• **What the task asks**
Report, from the records below, every line where the word "loop" appears.

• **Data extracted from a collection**
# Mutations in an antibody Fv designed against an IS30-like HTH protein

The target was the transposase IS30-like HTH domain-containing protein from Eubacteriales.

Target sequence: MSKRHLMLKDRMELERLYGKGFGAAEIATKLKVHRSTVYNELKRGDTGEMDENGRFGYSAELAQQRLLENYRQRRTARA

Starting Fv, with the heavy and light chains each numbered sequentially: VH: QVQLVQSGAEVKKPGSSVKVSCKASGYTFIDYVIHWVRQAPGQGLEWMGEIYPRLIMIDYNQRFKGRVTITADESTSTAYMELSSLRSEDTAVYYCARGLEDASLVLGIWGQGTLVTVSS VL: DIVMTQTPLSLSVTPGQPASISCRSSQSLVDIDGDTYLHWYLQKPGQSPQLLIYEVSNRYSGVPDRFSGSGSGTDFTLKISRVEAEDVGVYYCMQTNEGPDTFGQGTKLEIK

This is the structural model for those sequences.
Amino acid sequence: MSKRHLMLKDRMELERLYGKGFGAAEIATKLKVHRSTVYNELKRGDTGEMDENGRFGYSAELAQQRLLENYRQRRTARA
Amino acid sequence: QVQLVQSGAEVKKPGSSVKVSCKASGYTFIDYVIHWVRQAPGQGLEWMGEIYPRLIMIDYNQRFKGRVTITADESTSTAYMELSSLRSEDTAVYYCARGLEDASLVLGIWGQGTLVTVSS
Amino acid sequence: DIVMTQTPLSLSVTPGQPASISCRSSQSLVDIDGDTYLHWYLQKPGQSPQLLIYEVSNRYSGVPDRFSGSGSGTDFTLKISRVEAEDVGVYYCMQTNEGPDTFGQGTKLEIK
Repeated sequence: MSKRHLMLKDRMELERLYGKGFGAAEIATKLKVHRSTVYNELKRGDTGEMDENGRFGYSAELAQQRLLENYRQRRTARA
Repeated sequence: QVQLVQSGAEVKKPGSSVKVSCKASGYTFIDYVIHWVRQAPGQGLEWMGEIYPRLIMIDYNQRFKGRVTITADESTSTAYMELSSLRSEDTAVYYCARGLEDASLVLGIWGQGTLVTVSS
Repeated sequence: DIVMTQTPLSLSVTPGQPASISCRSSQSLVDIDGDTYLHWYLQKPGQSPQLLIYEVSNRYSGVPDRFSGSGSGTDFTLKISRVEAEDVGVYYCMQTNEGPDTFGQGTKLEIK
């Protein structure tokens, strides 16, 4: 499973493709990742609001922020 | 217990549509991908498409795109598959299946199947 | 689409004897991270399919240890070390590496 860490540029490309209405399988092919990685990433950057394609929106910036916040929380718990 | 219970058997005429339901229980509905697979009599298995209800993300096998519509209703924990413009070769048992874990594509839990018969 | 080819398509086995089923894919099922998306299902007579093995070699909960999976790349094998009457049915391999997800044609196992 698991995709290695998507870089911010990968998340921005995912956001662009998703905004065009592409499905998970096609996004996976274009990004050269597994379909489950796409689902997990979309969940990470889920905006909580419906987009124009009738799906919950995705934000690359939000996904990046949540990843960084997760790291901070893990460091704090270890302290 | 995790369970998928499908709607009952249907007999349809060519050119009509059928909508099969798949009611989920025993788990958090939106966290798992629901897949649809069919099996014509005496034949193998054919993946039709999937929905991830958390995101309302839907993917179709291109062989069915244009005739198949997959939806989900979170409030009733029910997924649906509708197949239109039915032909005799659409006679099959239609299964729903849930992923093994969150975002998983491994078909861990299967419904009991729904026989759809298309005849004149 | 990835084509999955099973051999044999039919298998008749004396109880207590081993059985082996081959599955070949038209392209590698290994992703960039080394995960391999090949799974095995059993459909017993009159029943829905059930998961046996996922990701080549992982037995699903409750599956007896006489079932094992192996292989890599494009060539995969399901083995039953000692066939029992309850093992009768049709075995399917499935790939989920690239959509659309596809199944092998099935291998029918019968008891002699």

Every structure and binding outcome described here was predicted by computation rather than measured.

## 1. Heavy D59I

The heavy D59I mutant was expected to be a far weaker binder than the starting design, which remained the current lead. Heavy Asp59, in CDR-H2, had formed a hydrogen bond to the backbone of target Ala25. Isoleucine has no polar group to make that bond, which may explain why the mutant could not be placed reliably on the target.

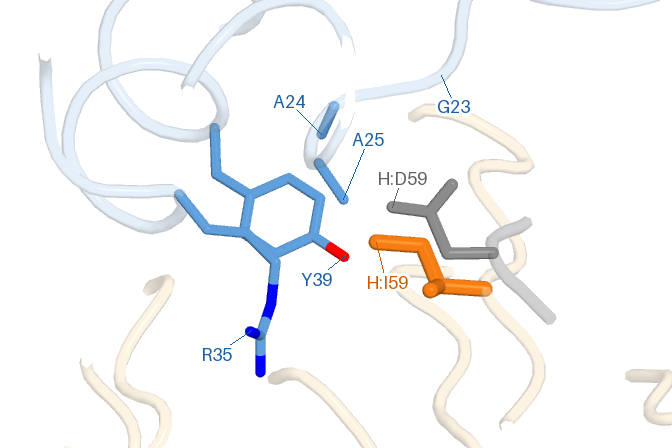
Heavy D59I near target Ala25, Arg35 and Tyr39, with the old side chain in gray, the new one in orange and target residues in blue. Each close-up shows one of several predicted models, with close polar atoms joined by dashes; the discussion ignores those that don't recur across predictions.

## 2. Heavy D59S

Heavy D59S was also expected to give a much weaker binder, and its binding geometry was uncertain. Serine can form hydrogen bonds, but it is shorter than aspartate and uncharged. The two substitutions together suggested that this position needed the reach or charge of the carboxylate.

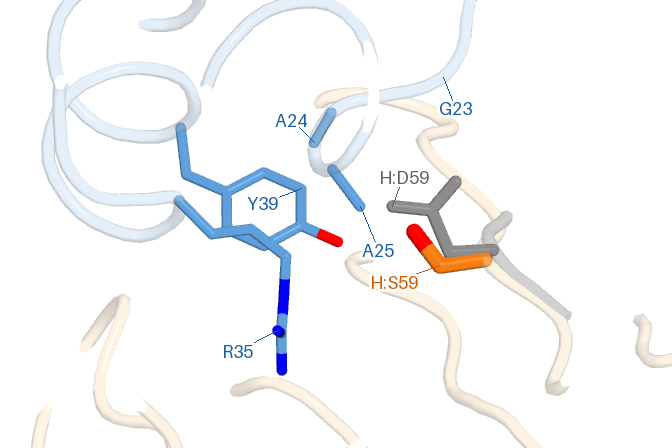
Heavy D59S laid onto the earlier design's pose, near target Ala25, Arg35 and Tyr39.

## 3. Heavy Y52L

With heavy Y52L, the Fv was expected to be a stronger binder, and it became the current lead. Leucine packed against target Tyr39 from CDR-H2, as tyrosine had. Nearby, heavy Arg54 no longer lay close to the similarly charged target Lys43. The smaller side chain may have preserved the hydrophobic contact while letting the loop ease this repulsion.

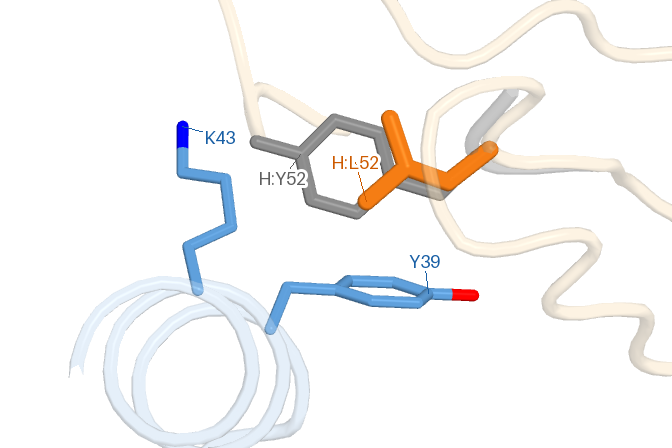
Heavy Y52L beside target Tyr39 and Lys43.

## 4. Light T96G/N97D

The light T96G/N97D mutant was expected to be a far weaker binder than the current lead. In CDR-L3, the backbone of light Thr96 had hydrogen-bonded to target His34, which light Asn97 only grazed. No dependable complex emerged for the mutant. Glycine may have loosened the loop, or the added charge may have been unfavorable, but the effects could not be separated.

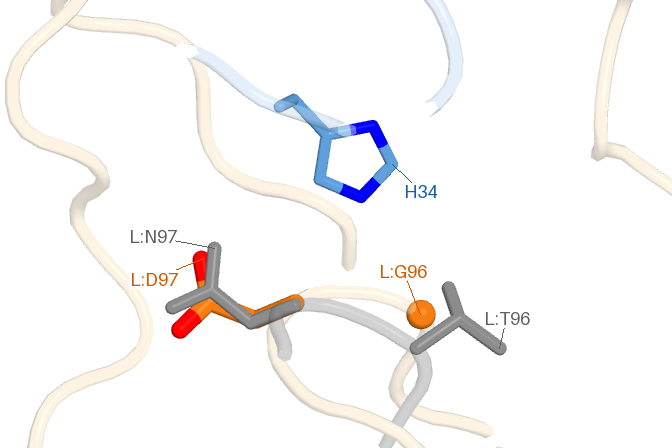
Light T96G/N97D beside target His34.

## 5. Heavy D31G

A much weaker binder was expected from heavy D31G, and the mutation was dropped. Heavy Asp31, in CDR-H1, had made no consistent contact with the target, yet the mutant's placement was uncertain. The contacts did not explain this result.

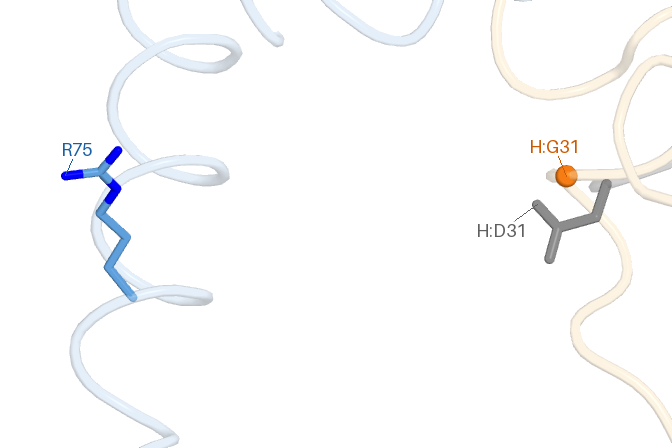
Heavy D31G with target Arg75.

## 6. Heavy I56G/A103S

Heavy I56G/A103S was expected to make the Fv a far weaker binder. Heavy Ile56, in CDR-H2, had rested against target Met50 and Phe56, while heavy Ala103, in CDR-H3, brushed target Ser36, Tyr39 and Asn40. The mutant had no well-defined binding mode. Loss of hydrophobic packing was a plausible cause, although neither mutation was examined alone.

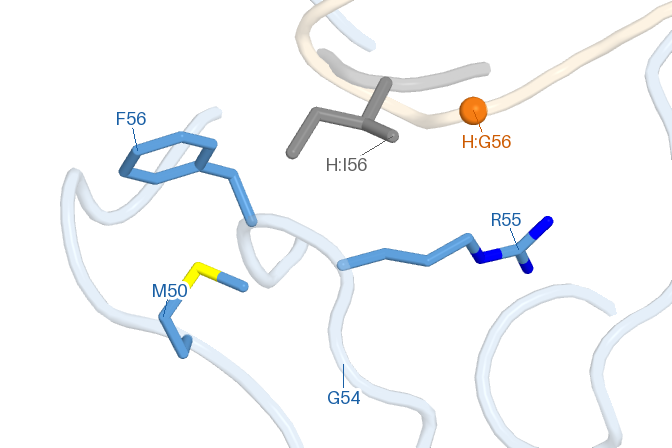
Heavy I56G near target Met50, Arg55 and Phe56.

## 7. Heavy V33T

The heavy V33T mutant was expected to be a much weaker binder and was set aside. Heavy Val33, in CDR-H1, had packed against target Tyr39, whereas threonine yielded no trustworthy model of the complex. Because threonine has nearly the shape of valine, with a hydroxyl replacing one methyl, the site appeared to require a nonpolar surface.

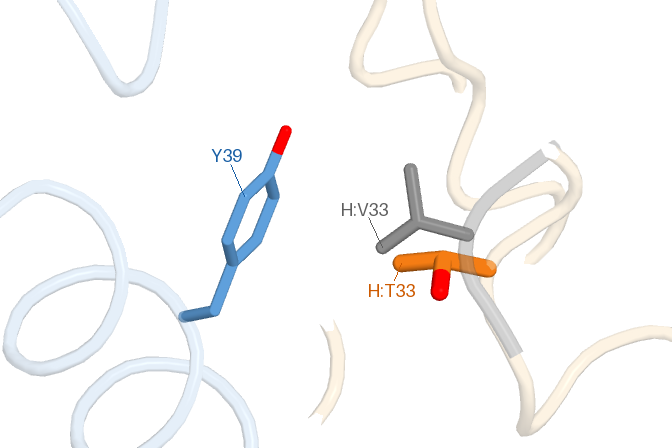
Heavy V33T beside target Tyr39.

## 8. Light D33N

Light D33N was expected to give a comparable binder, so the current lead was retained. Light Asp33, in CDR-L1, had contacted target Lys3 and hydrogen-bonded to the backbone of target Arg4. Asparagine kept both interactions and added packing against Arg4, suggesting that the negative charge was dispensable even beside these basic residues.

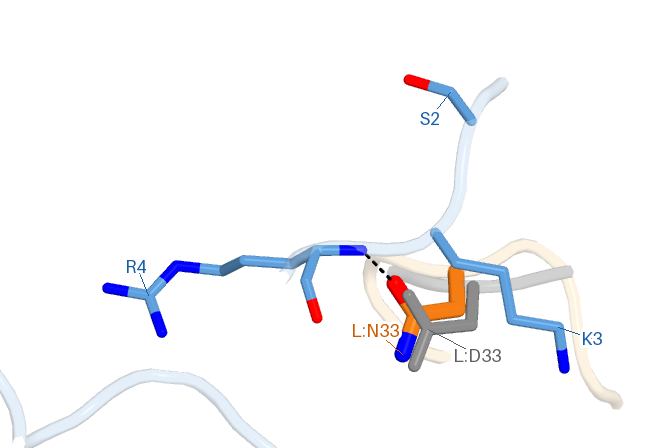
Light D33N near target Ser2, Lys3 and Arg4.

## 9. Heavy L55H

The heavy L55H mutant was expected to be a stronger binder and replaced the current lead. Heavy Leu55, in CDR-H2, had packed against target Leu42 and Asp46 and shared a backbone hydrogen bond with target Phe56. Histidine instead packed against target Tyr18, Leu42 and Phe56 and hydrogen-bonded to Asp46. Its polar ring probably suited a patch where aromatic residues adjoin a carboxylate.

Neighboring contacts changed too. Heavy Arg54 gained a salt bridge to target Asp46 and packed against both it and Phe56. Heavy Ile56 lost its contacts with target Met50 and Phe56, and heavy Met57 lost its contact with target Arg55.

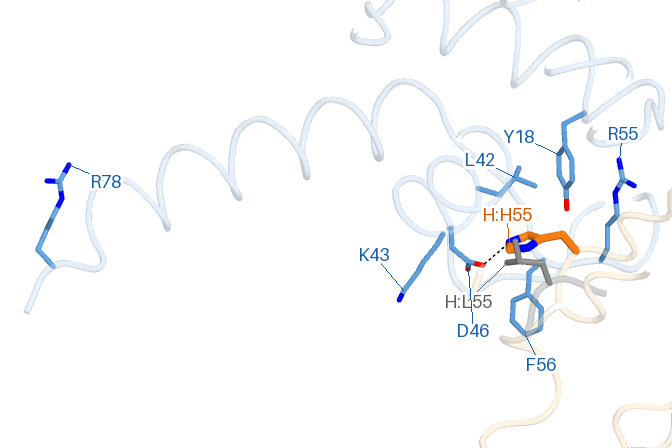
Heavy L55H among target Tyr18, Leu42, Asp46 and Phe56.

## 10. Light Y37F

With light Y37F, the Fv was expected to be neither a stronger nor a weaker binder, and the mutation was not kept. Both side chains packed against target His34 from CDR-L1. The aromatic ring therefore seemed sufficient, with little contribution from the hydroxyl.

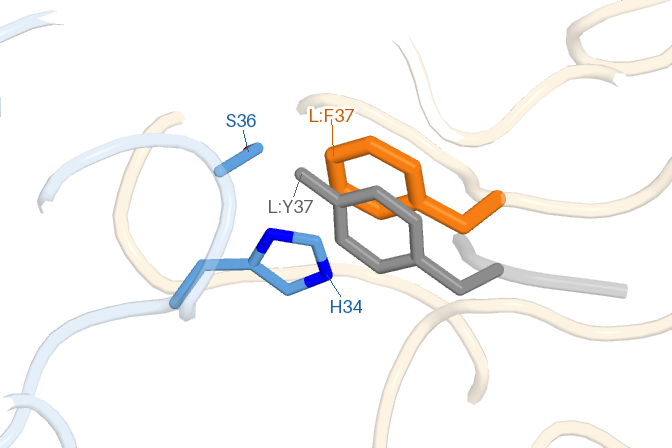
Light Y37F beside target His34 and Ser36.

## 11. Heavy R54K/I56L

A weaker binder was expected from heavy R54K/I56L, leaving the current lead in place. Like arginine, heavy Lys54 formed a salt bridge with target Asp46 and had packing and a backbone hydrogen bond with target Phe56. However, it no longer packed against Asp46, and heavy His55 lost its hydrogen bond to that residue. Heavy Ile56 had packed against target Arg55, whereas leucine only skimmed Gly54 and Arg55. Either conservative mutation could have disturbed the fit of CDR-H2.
* * *
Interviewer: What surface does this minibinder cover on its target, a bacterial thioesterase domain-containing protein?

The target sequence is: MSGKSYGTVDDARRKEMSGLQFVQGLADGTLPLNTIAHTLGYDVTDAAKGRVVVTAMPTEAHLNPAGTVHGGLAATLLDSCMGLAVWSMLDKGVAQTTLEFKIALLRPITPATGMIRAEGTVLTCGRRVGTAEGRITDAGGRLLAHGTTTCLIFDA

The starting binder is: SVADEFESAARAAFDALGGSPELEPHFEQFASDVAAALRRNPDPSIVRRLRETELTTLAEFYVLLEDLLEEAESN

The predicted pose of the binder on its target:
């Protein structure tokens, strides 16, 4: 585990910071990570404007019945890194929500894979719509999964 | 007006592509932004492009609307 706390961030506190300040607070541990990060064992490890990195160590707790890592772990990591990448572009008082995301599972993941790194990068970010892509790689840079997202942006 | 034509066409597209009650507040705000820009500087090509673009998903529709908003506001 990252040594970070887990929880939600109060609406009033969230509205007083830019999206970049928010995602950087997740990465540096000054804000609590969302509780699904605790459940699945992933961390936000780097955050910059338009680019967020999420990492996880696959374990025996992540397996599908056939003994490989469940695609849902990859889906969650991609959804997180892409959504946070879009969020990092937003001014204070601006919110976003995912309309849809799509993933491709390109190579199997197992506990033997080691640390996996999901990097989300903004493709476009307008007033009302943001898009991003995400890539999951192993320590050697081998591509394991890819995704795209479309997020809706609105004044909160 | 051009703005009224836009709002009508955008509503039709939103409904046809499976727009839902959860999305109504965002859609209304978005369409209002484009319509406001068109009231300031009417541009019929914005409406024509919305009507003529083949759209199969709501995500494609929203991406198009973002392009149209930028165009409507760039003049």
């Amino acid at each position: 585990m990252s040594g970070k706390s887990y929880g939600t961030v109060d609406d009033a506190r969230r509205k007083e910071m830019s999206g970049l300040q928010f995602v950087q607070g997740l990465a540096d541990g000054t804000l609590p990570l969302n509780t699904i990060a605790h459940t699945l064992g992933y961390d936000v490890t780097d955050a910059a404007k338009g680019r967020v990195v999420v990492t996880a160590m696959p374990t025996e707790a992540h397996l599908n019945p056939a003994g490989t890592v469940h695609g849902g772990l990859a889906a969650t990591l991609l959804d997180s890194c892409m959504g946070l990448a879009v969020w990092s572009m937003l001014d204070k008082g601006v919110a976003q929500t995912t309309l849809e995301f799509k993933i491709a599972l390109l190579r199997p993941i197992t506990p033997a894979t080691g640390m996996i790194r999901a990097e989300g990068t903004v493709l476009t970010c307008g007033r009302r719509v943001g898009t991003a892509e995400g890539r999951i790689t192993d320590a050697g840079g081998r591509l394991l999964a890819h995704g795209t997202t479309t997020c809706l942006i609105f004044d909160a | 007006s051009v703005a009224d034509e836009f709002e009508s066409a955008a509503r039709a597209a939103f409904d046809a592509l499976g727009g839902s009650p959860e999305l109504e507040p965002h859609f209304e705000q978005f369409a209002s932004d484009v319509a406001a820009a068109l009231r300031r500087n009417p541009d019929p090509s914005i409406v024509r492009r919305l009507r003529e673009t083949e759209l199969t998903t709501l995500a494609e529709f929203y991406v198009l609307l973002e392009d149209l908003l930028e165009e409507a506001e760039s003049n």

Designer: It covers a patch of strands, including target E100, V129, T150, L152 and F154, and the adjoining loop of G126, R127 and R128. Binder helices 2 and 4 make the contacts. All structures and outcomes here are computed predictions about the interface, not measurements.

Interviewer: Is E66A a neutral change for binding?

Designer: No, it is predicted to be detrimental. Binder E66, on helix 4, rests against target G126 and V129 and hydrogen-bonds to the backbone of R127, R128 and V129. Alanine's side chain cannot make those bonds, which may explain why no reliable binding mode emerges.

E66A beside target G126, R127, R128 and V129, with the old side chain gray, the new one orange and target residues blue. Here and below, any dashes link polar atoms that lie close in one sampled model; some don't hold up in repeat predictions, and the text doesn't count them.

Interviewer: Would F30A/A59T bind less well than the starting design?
...
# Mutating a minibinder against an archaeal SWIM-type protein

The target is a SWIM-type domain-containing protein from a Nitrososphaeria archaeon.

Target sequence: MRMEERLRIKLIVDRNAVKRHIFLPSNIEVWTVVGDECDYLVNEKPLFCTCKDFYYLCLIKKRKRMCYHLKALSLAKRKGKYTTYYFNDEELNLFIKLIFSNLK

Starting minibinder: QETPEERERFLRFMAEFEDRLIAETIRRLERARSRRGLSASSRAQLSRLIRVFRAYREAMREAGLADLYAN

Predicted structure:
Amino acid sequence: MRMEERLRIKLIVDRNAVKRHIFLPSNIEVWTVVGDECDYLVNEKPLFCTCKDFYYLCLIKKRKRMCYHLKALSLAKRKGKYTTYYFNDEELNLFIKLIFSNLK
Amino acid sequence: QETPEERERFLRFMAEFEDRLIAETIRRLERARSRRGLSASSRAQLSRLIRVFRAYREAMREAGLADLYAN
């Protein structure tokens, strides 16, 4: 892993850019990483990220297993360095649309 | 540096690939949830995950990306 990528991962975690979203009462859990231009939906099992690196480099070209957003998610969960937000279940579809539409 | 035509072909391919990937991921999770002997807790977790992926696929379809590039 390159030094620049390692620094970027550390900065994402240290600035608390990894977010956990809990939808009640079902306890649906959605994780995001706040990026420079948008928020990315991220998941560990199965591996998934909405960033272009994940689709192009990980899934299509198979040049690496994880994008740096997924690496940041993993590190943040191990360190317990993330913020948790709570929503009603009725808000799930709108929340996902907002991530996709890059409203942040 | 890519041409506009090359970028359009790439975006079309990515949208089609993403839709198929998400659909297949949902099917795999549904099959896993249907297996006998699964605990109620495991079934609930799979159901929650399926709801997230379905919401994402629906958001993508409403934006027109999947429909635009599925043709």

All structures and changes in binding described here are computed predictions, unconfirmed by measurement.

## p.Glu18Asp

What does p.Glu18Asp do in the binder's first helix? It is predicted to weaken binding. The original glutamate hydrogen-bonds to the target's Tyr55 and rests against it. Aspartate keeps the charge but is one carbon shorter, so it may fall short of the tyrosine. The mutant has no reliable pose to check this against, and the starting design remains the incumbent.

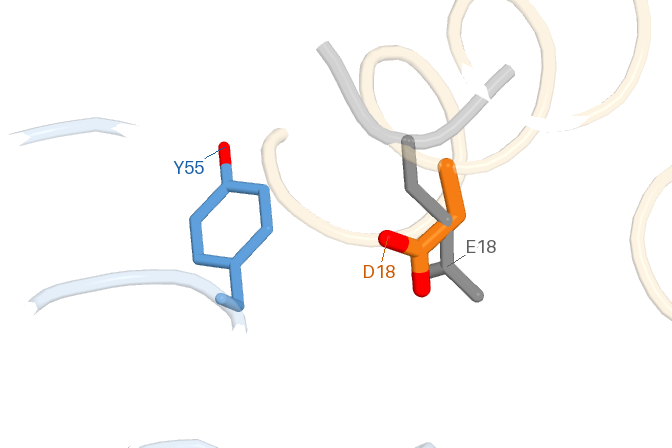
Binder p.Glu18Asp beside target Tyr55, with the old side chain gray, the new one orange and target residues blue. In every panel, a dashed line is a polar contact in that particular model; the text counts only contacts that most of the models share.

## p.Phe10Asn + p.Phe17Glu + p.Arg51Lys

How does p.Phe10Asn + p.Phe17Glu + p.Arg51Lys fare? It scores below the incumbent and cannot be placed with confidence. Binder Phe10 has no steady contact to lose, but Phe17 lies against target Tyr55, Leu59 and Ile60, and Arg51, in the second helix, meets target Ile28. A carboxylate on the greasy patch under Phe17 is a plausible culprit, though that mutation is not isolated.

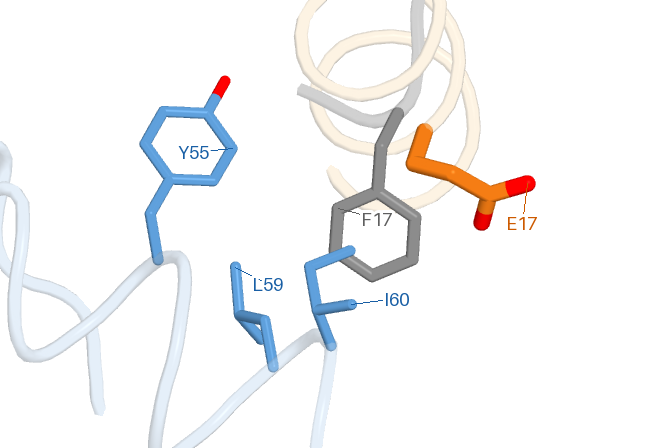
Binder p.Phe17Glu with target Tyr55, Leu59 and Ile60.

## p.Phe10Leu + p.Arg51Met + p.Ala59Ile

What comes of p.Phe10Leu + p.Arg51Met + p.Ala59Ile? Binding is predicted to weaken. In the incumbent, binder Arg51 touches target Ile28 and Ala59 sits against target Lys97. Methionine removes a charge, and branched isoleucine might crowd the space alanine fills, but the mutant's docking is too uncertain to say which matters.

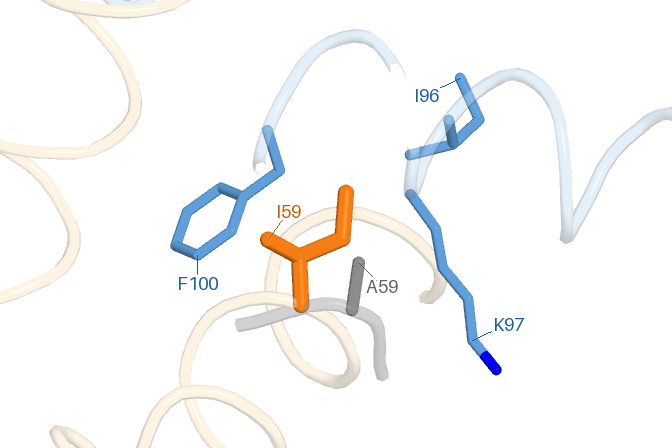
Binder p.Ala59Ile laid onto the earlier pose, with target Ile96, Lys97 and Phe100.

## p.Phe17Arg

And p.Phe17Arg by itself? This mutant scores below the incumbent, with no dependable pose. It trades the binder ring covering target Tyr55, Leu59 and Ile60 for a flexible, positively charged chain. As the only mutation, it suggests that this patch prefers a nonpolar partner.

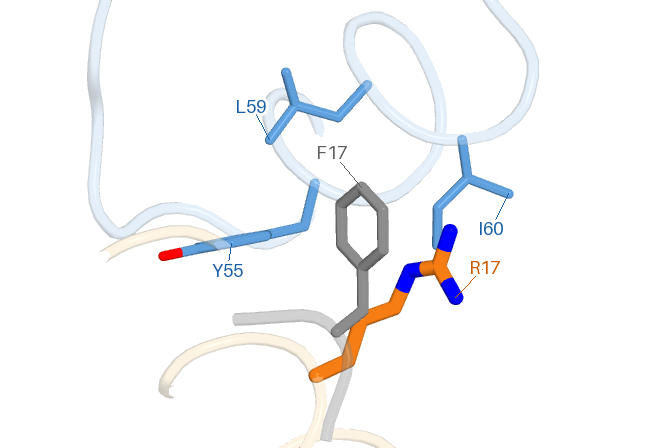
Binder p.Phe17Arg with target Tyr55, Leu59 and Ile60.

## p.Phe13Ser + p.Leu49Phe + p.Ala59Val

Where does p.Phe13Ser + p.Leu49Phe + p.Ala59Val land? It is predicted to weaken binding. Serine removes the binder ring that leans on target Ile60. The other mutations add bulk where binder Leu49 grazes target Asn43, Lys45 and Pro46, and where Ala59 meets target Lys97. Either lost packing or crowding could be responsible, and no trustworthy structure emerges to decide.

• **Worked solution**
With heavy Y52L, the Fv was expected to be a stronger binder, and it became the current lead. Leucine packed against target Tyr39 from CDR-H2, as tyrosine had. Nearby, heavy Arg54 no longer lay close to the similarly charged target Lys43. The smaller side chain may have preserved the hydrophobic contact while letting the loop ease this repulsion.
The light T96G/N97D mutant was expected to be a far weaker binder than the current lead. In CDR-L3, the backbone of light Thr96 had hydrogen-bonded to target His34, which light Asn97 only grazed. No dependable complex emerged for the mutant. Glycine may have loosened the loop, or the added charge may have been unfavorable, but the effects could not be separated.
Designer: It covers a patch of strands, including target E100, V129, T150, L152 and F154, and the adjoining loop of G126, R127 and R128. Binder helices 2 and 4 make the contacts. All structures and outcomes here are computed predictions about the interface, not measurements.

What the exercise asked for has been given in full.